Exercise details
Find the word "beside" below. Copy each line that has it.

Saved data entries
_ _ _ _ _

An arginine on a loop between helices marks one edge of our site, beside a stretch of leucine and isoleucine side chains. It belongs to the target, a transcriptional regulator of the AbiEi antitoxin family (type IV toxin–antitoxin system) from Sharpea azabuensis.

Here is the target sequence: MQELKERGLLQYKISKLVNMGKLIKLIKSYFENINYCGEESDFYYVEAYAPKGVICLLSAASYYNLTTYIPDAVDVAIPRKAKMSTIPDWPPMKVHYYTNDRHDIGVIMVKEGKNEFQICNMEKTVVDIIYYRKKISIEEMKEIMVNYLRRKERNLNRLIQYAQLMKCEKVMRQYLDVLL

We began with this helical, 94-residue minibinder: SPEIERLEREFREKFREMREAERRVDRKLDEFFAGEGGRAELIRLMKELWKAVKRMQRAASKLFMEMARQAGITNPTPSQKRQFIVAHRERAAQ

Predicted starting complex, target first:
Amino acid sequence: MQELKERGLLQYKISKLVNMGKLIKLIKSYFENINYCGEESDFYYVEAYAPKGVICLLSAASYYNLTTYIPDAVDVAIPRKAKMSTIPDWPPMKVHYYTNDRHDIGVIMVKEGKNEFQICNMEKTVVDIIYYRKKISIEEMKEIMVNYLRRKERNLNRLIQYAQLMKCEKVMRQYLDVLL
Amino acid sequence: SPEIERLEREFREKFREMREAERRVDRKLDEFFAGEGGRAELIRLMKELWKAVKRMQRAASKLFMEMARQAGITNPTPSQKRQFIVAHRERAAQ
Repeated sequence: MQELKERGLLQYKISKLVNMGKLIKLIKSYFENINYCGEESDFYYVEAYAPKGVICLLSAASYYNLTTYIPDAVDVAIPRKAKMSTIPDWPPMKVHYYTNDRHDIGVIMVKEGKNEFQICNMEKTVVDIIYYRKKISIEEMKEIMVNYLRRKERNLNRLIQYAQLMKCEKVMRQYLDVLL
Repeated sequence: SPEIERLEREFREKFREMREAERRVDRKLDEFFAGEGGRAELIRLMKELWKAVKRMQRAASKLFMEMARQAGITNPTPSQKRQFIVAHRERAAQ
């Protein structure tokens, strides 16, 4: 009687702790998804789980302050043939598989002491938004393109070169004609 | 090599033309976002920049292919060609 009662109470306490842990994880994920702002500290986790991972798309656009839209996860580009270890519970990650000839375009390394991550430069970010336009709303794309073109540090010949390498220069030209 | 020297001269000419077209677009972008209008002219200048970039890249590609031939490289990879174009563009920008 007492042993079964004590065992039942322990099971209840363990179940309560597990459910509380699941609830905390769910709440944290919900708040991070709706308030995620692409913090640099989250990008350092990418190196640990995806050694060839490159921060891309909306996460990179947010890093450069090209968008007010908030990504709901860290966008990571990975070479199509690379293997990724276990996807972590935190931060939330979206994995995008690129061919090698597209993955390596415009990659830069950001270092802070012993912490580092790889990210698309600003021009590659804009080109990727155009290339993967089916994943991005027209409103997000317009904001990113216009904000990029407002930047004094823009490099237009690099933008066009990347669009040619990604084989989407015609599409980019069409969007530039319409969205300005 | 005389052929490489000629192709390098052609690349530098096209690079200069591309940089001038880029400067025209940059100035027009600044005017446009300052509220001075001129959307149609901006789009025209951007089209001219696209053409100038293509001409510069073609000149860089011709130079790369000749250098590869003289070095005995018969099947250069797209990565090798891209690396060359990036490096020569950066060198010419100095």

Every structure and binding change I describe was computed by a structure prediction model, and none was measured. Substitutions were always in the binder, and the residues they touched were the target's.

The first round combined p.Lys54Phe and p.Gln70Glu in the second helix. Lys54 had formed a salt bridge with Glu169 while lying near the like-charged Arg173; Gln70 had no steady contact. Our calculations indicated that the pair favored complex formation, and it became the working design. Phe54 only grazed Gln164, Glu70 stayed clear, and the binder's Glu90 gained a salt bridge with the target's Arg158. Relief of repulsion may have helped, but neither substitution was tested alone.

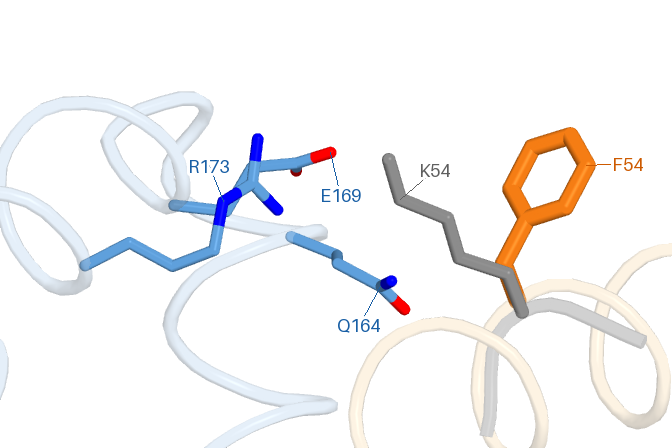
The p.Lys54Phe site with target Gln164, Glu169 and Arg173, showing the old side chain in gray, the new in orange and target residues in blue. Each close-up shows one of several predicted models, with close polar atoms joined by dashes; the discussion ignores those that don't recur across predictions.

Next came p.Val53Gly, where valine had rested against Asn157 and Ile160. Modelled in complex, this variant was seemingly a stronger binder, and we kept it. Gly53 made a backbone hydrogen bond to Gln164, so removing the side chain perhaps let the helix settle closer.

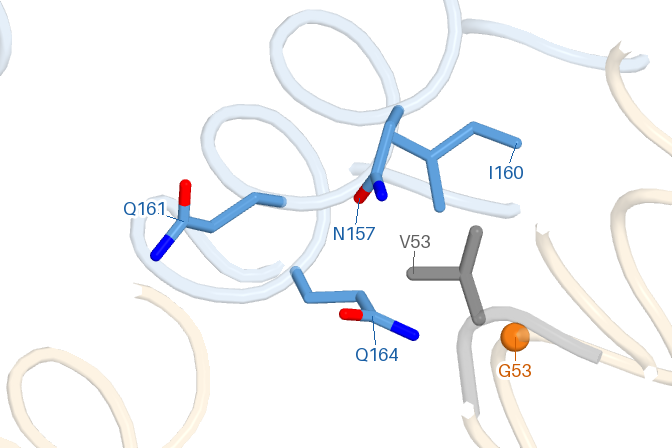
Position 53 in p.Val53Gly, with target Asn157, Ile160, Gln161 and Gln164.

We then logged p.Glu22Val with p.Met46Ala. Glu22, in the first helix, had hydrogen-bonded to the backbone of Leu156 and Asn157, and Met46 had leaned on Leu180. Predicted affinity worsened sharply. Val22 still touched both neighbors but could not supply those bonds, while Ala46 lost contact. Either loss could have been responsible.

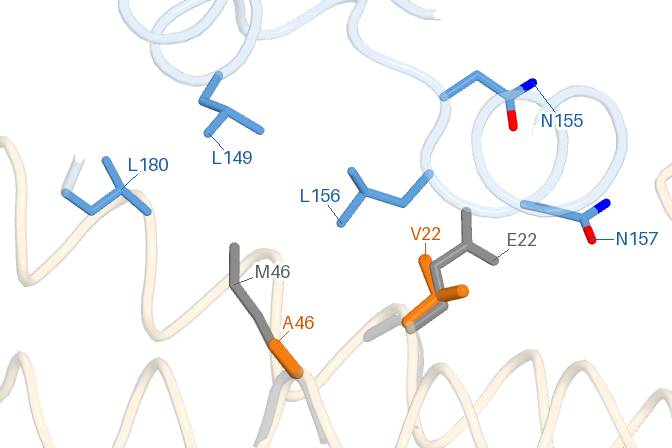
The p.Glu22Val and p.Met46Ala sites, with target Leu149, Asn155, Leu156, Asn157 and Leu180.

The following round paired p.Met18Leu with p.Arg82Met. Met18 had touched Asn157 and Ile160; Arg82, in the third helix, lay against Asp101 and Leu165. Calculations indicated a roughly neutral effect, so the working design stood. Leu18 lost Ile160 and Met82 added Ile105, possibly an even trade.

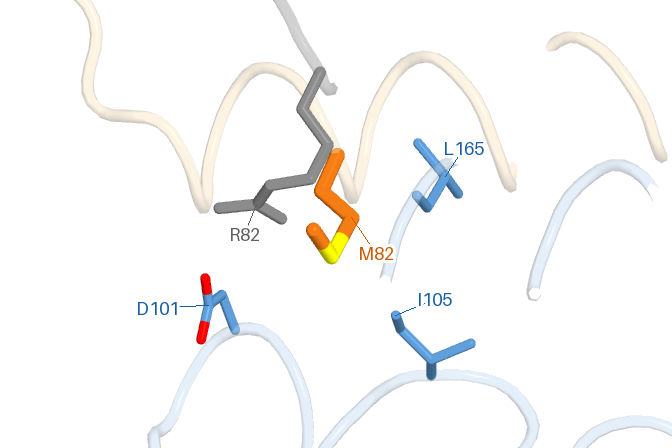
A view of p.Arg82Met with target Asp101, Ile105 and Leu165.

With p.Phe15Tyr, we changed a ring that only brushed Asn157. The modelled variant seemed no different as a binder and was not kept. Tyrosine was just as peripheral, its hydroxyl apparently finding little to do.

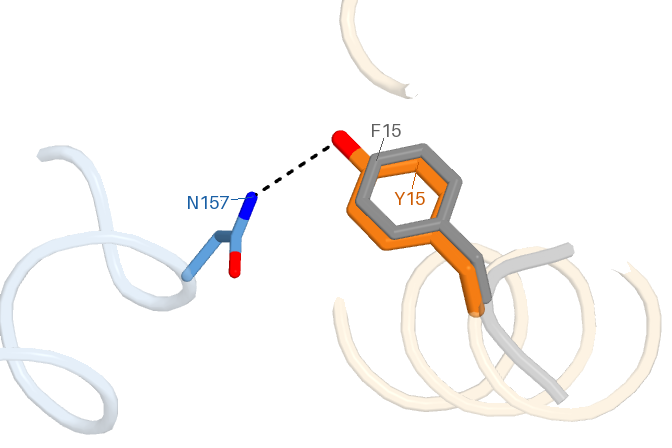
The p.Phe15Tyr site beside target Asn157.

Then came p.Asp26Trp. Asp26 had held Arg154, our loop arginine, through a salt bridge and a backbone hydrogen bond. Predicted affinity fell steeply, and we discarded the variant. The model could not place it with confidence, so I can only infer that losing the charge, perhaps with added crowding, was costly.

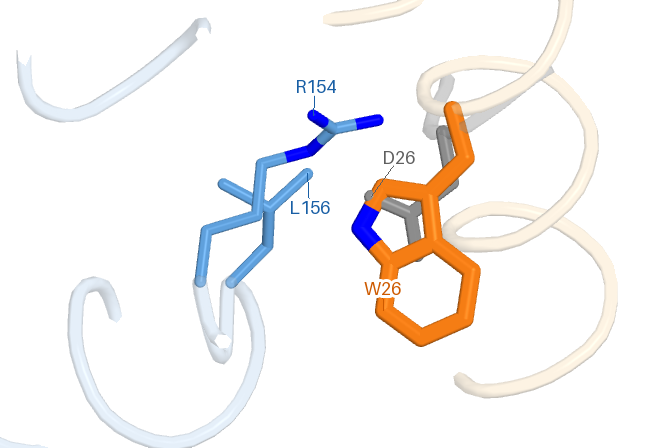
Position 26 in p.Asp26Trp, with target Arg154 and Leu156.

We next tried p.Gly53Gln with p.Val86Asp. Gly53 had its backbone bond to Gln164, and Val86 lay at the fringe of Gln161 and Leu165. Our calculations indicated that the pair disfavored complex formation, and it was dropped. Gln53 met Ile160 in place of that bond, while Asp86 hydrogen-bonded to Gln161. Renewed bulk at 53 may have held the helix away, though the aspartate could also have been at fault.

_ _ _ _ _

Problem solution
An arginine on a loop between helices marks one edge of our site, beside a stretch of leucine and isoleucine side chains. It belongs to the target, a transcriptional regulator of the AbiEi antitoxin family (type IV toxin–antitoxin system) from Sharpea azabuensis.
The p.Phe15Tyr site beside target Asn157.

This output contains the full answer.